> **ASSIGNED TASK**:
Would you work out how many of the lines below hold "predicted" and reply with nothing but the number?

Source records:
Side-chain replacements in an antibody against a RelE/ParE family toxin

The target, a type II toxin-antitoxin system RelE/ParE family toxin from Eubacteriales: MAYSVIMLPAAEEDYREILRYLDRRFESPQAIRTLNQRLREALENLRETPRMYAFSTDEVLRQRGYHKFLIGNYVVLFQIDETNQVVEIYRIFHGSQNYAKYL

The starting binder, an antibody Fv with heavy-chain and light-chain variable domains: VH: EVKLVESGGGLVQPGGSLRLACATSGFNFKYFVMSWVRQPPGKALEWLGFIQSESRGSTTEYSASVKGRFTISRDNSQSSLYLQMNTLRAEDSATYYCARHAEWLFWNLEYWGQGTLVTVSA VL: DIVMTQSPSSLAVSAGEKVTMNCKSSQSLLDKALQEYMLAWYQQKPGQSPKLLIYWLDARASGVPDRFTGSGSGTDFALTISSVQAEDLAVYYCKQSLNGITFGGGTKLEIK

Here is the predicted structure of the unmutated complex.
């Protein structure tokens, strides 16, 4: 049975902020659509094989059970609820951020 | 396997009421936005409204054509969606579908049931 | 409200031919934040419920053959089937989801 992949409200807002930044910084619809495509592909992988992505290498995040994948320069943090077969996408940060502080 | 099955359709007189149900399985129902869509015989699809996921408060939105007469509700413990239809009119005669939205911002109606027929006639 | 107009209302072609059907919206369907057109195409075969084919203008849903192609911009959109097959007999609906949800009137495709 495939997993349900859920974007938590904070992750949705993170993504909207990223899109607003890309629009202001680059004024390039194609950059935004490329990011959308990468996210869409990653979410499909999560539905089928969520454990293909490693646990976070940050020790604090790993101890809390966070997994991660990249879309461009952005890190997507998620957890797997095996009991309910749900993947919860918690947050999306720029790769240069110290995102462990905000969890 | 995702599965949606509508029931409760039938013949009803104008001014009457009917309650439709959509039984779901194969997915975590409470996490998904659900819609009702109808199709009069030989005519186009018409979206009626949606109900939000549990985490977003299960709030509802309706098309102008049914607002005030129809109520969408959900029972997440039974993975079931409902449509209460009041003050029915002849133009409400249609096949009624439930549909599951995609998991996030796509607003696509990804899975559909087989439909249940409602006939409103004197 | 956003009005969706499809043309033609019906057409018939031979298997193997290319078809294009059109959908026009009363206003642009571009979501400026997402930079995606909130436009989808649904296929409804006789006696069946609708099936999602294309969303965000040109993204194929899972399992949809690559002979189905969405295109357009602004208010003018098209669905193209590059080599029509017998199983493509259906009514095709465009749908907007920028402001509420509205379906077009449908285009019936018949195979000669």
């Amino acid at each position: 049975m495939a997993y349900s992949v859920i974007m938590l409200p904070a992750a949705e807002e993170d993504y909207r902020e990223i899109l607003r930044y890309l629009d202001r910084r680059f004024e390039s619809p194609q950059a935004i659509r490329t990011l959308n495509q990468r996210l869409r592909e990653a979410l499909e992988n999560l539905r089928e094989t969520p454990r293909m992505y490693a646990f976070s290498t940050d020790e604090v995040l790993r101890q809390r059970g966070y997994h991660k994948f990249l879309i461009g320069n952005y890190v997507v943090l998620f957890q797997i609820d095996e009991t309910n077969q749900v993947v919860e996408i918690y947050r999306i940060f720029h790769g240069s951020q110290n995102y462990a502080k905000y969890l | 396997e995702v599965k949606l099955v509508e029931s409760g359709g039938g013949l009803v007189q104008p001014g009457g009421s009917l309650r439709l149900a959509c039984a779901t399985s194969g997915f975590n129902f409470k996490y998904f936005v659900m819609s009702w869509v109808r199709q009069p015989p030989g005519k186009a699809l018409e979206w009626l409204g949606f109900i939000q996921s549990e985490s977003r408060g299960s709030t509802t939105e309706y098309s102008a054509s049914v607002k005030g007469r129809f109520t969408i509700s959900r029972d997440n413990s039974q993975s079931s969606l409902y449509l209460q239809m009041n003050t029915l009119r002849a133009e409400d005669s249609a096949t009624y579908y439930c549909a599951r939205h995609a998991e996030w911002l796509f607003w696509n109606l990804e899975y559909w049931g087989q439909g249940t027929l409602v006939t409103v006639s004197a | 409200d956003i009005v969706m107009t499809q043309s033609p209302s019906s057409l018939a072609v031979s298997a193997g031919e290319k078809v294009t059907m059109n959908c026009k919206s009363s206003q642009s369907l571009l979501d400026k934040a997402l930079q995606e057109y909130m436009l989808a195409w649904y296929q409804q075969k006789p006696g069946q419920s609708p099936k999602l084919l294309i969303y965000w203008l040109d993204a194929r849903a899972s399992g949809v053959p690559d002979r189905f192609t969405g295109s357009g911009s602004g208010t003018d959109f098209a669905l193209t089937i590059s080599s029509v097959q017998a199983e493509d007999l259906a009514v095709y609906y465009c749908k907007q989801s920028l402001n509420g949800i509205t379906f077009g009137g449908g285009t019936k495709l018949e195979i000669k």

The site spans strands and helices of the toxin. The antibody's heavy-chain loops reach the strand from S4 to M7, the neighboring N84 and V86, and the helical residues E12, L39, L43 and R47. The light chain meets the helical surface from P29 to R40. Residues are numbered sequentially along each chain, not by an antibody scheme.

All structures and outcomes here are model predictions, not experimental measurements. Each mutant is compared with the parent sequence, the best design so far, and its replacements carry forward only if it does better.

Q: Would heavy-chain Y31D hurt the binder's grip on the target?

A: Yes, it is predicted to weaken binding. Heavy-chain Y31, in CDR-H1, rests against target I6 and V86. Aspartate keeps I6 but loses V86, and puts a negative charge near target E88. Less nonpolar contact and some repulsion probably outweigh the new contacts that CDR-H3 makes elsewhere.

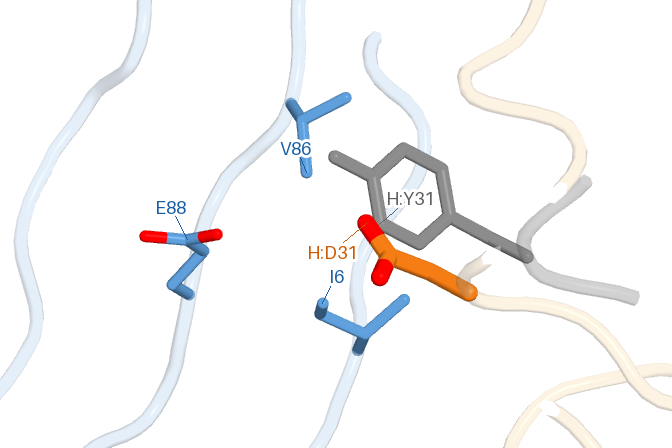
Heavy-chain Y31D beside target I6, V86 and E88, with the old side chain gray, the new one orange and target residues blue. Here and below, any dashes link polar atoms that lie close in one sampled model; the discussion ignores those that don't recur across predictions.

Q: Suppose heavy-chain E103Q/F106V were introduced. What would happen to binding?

> **EXERCISE OUTPUT**:
2